Q: Consider an one sheet hyperboloid $S$ sitting in $\mathbb{R}^3$ which defined by $x^2+y^2-z^2 =1$. Show that there is a straight line in $S$ through every point of $S$. Also, deduce without any calculation, that the Gaussian curvature of $S$ is less than or equal to $0$ at each point.
What I done so far was, I know that the surface $S$ has regular parametrization: $$r(u,v)=(\cos u-v\sin u, \sin u+v \cos u,v)$$ $$r(u,v)=(\cos u,\sin u,0)+v(-\sin u,\cos u,1)$$ by looking at the second equation, if we keep u fixed, it is the standard straight line equation, and by varying u from 0 to 2$\pi$, we obtain the whole surface $S$. Hence, for every point in $S$, there is a straight line that go through it and lie in $S$.
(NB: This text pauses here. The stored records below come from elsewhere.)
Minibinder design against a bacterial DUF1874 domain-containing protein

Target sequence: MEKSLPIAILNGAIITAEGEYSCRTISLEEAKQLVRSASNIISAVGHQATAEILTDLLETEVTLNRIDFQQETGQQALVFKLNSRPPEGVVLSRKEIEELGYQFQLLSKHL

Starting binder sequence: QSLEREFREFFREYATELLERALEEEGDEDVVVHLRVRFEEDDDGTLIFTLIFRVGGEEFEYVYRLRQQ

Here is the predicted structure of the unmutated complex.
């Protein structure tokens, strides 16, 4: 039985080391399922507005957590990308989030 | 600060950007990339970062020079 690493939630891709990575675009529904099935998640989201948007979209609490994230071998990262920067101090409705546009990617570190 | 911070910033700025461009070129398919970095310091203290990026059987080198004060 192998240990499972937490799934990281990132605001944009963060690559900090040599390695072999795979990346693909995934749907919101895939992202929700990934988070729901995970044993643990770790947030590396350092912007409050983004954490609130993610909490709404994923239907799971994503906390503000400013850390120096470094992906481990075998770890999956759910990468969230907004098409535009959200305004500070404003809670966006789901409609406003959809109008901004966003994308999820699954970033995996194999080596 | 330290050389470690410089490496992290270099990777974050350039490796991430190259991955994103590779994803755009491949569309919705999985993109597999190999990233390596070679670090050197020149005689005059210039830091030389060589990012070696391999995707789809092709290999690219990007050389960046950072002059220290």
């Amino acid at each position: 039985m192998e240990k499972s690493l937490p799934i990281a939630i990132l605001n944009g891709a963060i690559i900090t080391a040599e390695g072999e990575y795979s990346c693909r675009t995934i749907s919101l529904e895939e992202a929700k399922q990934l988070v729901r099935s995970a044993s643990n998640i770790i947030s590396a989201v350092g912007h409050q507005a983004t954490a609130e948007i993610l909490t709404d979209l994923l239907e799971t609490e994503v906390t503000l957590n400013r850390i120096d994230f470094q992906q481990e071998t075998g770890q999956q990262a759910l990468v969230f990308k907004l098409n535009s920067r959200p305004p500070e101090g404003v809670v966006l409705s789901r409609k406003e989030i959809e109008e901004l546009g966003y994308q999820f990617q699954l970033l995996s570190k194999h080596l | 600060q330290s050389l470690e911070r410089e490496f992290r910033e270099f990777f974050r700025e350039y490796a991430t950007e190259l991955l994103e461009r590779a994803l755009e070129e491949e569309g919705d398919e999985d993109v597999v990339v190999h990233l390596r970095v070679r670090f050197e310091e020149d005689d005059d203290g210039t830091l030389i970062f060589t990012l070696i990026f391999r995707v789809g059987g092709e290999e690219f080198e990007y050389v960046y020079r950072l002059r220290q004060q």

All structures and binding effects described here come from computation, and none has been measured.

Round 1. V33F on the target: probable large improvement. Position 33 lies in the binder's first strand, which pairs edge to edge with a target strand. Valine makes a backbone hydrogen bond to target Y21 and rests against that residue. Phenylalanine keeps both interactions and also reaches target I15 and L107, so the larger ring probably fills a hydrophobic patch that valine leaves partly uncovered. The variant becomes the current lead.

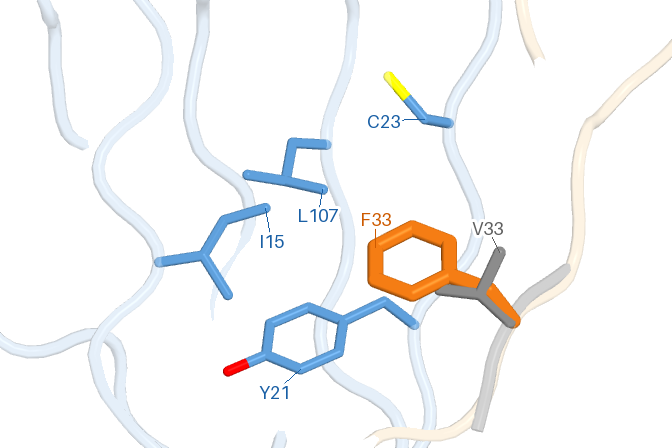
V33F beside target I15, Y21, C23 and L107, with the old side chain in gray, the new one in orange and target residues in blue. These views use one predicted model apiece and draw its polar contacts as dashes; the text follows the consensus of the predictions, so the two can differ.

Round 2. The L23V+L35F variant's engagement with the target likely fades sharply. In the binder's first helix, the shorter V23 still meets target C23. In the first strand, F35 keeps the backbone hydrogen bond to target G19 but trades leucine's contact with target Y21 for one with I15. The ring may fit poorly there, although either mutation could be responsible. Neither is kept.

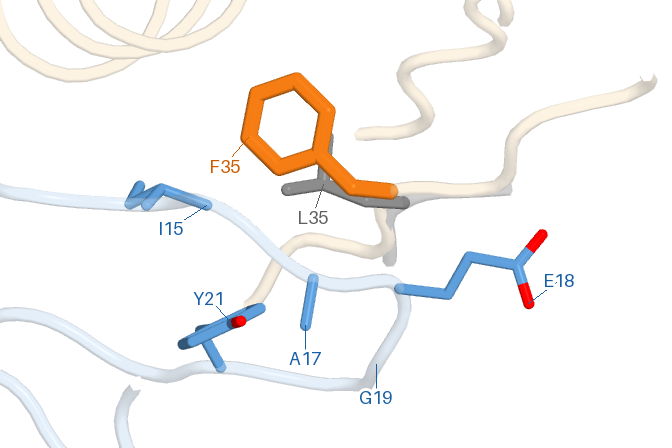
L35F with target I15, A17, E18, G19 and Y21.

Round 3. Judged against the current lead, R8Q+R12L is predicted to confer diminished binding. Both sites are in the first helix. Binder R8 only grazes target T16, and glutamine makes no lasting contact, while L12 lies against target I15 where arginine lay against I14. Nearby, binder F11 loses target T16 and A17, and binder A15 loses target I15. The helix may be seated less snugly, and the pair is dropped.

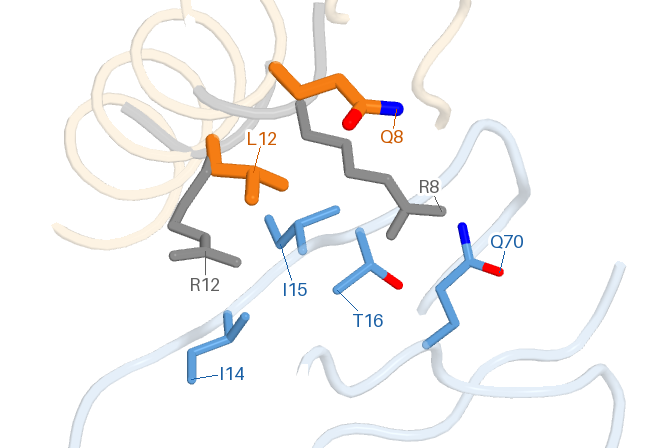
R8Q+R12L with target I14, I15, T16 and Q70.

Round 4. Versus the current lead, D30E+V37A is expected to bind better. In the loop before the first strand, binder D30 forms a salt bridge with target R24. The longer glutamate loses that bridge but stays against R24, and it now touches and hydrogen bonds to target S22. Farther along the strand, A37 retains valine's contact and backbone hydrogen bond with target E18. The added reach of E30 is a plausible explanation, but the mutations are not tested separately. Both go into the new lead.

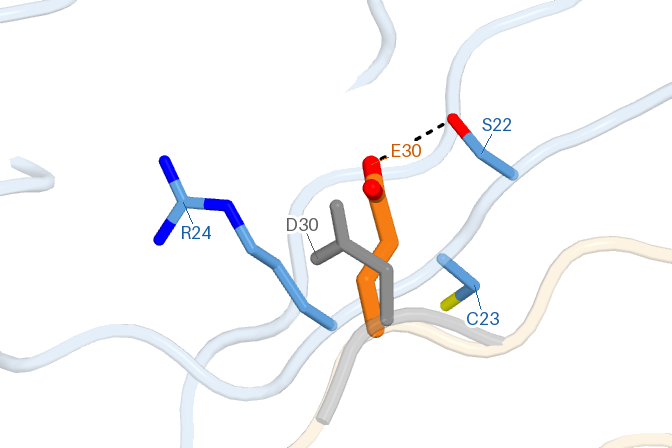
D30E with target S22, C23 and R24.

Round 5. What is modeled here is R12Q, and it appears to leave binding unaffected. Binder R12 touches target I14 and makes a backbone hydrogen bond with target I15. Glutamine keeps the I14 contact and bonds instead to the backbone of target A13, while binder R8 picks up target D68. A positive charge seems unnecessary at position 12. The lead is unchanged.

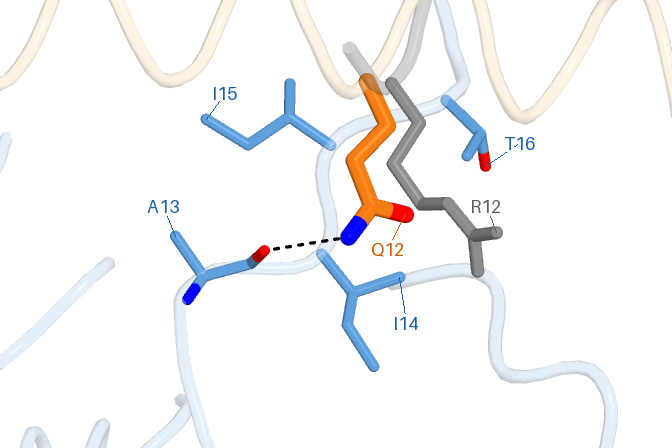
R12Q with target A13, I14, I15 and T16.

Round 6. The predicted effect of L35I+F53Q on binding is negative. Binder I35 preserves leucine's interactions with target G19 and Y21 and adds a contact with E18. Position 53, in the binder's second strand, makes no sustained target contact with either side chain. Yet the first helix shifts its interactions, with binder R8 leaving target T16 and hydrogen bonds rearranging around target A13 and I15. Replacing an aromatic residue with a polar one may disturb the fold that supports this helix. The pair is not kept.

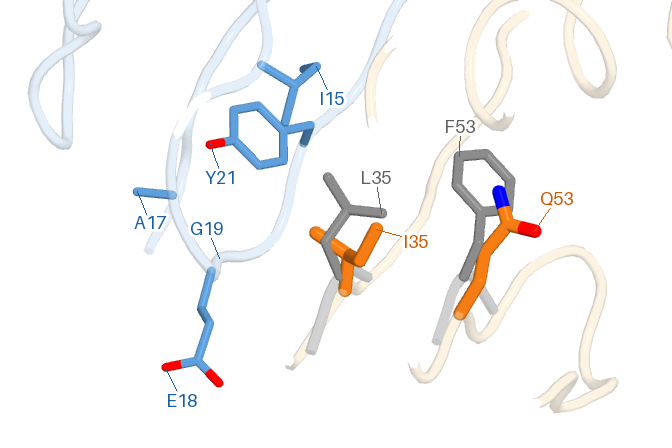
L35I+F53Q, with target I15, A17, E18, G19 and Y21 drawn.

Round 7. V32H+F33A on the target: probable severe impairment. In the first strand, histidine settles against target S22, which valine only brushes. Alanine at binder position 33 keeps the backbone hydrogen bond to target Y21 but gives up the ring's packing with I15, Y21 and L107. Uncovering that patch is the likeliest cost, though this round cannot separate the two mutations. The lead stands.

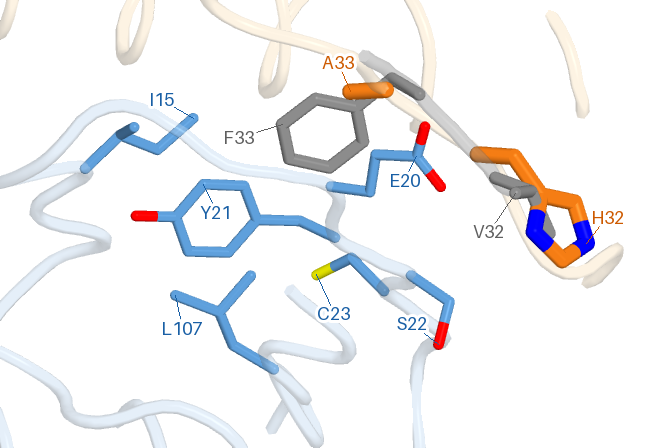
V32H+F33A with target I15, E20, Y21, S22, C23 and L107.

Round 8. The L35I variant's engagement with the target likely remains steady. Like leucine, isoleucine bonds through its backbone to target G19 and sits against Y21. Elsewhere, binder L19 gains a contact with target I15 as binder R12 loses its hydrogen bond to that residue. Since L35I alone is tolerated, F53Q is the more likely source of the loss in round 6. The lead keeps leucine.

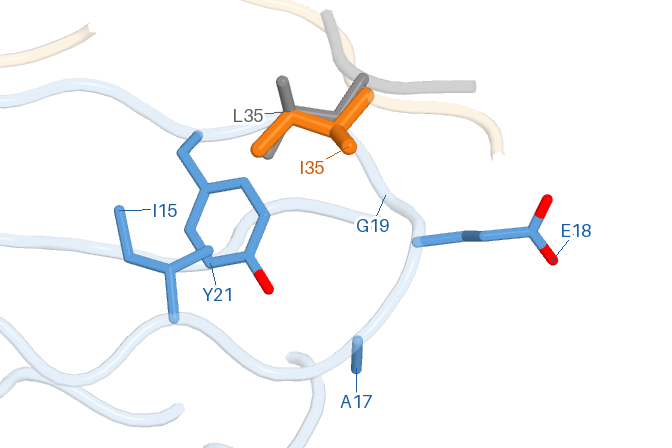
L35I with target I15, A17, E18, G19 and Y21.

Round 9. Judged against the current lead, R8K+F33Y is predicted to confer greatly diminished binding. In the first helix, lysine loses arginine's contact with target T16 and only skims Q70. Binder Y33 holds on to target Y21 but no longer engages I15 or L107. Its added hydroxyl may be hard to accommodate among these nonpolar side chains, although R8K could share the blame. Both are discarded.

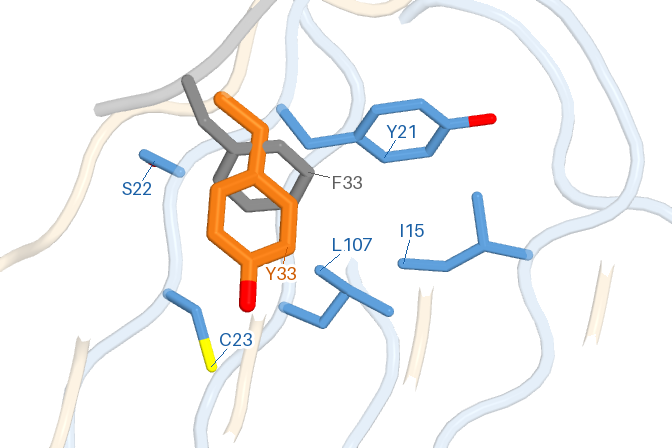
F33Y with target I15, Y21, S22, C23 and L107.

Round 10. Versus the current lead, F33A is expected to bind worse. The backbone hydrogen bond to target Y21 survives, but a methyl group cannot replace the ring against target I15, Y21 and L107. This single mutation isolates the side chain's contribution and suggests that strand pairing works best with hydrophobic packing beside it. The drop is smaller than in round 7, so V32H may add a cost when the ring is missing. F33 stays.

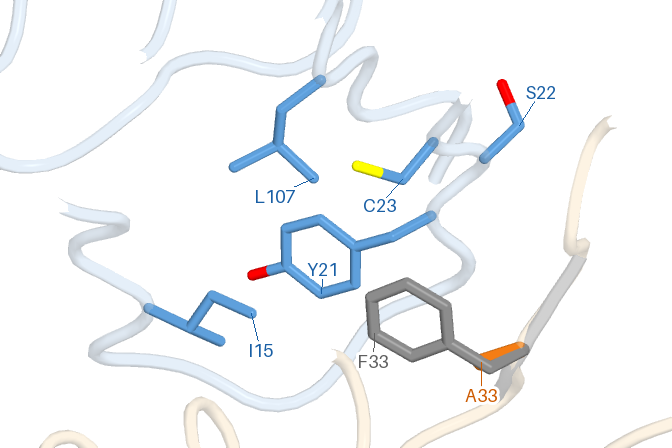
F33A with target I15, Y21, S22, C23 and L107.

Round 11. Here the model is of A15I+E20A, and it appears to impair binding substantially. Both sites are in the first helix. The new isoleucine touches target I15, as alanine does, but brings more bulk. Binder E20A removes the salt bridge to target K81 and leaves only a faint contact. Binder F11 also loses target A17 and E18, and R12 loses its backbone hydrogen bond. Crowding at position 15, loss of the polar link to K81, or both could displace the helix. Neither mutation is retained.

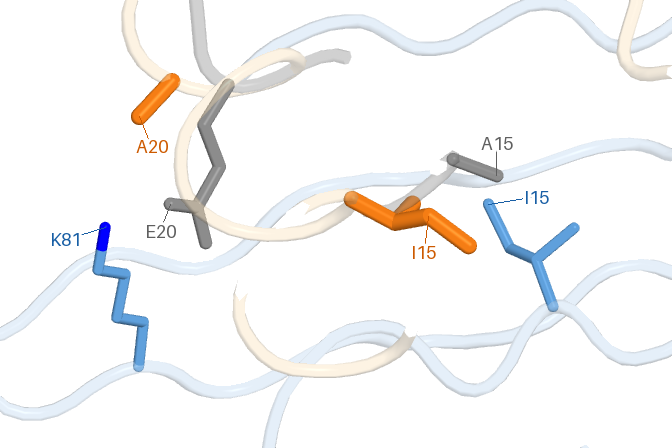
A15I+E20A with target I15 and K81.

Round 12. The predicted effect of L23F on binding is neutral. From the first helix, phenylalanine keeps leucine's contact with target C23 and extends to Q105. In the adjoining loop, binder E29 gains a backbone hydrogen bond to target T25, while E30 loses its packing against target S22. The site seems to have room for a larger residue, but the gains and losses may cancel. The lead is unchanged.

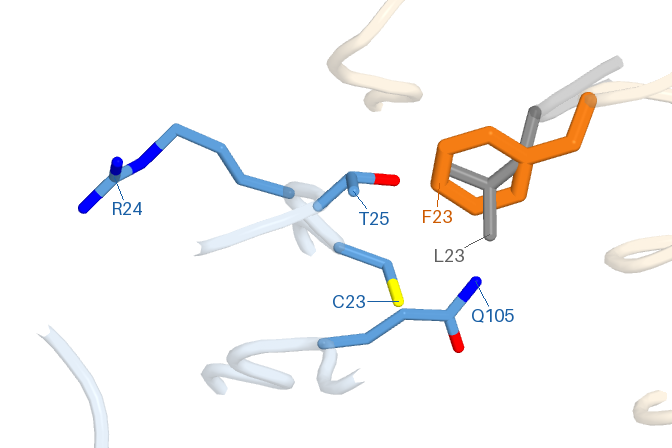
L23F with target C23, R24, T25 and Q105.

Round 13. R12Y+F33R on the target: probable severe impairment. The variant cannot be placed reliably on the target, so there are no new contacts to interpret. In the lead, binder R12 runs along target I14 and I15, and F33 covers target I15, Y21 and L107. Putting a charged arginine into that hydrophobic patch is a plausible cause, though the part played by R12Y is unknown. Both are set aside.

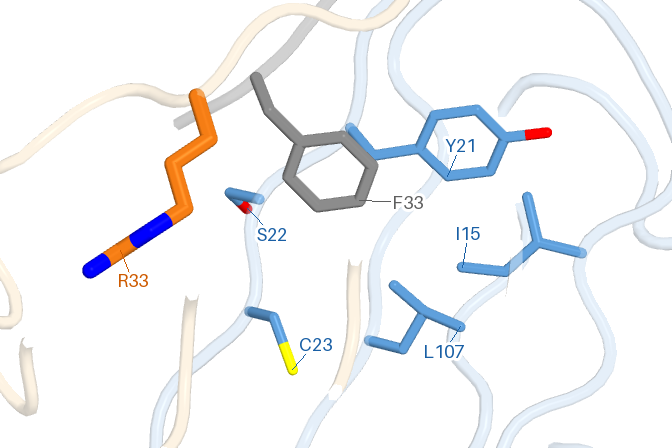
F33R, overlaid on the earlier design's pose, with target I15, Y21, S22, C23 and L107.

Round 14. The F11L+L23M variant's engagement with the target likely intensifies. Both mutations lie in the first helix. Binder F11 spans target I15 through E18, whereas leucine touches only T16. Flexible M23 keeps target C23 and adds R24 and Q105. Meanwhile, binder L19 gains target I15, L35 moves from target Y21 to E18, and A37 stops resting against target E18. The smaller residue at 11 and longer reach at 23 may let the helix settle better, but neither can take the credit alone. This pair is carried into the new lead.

However I don't know how to deduce the curvature of $S$ is $\le 0$ from the fact that one sheet hyperboloid is a ruled surface.
You first assume the Gaussian curvature of $S$ is positive. So there are two cases for the principal curvatures $k_1, k_2$ (belong to two smooth curves $c_1, c_2$), they either be both positive or negative. It doesn't require "the curvature of every curve on the surface is also positive". If so, it won't contradict the existence of straight lines.
– SamC Oct 18 '14 at 16:35